En 1999, la France a pris une position allant dans le sens de l’application du Principe de Précaution. En effet, une lettre du Directeur de la Santé et une circulaire du Secrétaire d’Etat au Logement, de 1999, traitant des « installations de stations de base de téléphonie mobile sur des balcons d’immeubles HLM [1] » :
- soulignent la nécessité de s’entourer de précautions avant d’implanter de nouvelles stations relais de téléphones mobiles cellulaires,
- demandent que des mesures de champs électromagnétiques soient effectuées dans l’environnement des stations relais existantes,
- précisent que « l’adoption de ces dispositions devrait conduire à la remise en cause d’installations non conformes, ou, lorsque les émetteurs sont fixés sur des balcons, à une restriction d’usage totale ou partielle de ces balcons voire dans certains cas, à une condamnation de certaines pièces d’habitation ».

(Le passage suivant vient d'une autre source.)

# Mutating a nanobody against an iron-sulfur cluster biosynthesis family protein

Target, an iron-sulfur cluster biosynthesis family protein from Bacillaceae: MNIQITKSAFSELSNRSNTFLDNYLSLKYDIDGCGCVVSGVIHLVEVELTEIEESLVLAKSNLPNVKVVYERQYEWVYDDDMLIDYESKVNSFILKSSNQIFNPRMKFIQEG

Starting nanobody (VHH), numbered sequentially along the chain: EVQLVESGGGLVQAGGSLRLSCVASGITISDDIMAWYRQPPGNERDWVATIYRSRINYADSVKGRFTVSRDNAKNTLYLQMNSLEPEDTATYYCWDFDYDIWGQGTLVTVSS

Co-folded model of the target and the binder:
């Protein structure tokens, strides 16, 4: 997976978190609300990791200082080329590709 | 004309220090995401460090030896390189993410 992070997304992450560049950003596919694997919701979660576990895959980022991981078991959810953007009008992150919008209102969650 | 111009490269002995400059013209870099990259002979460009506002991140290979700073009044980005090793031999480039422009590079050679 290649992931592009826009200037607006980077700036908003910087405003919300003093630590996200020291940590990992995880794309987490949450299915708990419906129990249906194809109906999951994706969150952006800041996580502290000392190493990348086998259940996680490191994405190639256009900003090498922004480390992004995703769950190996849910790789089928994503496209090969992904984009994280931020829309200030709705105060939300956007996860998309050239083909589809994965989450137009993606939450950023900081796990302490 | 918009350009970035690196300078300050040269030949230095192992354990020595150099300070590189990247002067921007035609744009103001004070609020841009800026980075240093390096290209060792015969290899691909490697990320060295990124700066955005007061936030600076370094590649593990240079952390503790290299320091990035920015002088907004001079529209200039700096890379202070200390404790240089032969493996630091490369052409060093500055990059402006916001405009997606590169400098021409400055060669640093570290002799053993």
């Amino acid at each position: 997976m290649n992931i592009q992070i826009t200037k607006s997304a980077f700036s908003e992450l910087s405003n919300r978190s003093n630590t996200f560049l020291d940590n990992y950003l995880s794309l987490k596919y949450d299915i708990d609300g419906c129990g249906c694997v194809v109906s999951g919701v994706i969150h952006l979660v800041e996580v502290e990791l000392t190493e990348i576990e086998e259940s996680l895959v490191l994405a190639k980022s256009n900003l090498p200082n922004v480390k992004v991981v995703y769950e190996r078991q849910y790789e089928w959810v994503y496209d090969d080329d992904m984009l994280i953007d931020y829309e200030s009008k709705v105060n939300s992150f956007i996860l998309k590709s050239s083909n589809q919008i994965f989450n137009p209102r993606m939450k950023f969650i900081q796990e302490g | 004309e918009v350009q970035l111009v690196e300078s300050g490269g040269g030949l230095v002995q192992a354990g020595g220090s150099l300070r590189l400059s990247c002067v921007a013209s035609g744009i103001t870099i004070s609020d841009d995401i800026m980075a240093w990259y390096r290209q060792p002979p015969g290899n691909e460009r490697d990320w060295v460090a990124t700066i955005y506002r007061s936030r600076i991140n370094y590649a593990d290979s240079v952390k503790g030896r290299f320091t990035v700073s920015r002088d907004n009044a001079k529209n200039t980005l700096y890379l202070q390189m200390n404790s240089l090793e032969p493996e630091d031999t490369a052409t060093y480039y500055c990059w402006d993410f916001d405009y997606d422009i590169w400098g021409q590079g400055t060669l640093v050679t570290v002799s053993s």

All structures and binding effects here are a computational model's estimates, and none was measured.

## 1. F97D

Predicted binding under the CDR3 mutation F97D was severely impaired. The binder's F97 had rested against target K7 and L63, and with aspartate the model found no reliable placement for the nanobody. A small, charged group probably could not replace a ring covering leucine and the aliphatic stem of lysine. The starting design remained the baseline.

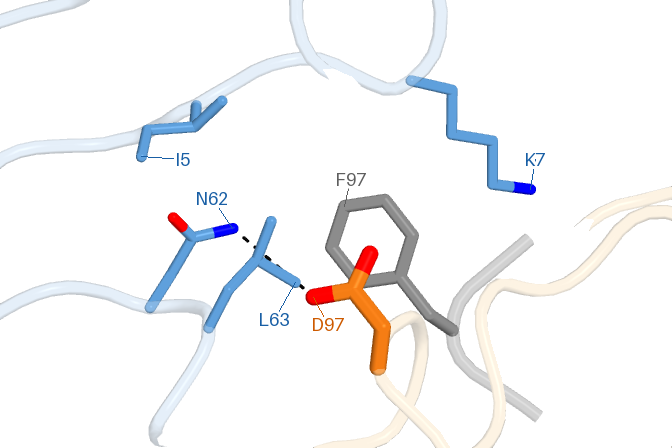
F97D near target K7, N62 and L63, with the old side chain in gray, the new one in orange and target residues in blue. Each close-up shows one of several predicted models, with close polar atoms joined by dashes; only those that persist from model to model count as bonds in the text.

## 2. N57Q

- souhaitent, au regard de ce qui précède, que les mesures de protection prises pour les populations résidant en HLM soient étendues à l’ensemble des logements individuels et collectifs et cela conformément au Principe de Précaution.
En Belgique, plusieurs communes principalement en Province de Luxembourg appliquent le Principe de Précaution pour l’exposition des populations aux antennes relais de téléphones cellulaires. Voici deux exemples de communes :
La commune d’ATTERT : Elle a pris une ordonnance de police administrative imposant une distance de 1.000 mètres par rapport aux habitations, pour toute implantation d’antennes-relais. Cette ordonnance de police décidée à l’unanimité par le Conseil communal du 26/11/1999 porte réglementation de l’installation d’antennes-relais de téléphonie mobile sur le territoire communal. Ce règlement a été considéré comme légalement valable par l’Union des Villes et des Communes.
La commune de GOUVY : Considère dans son ordonnance de police administrative prise en juin 2002 que toute station-relais de mobilophonie/GSM, outre la fait de présenter une garantie d’intégration paysagère optimale, ne peut être implantée à une distance de sécurité intérieure à :
- 310 mètres dans le cas d’un seul opérateur sur le site proposé,
- 440 mètres dans le cas d’un regroupement de deux opérateurs sur le même site,
- 540 mètres dans le cas d’un regroupement de trois opérateurs sur le même site, distances déterminées à partir d’habitation, école et autre bâtiment où des personnes sont susceptibles de séjourner plusieurs heures par jour.
Plusieurs autres communes de Wallonie s’inspirent déjà de ces règlements.
Références bibliographiques
[1] Lettre DGS/VS3 n° 187 du Directeur Général de la Santé et Circulaire UHC/QC/9 n° 99-31 du 15 Avril 1999 du Secrétaire d’Etat au Logement. « Installations de stations de base de téléphonie mobile sur des balcons d’immeubles HLM ». Le Moniteur. 1999, n° 4985, page 438.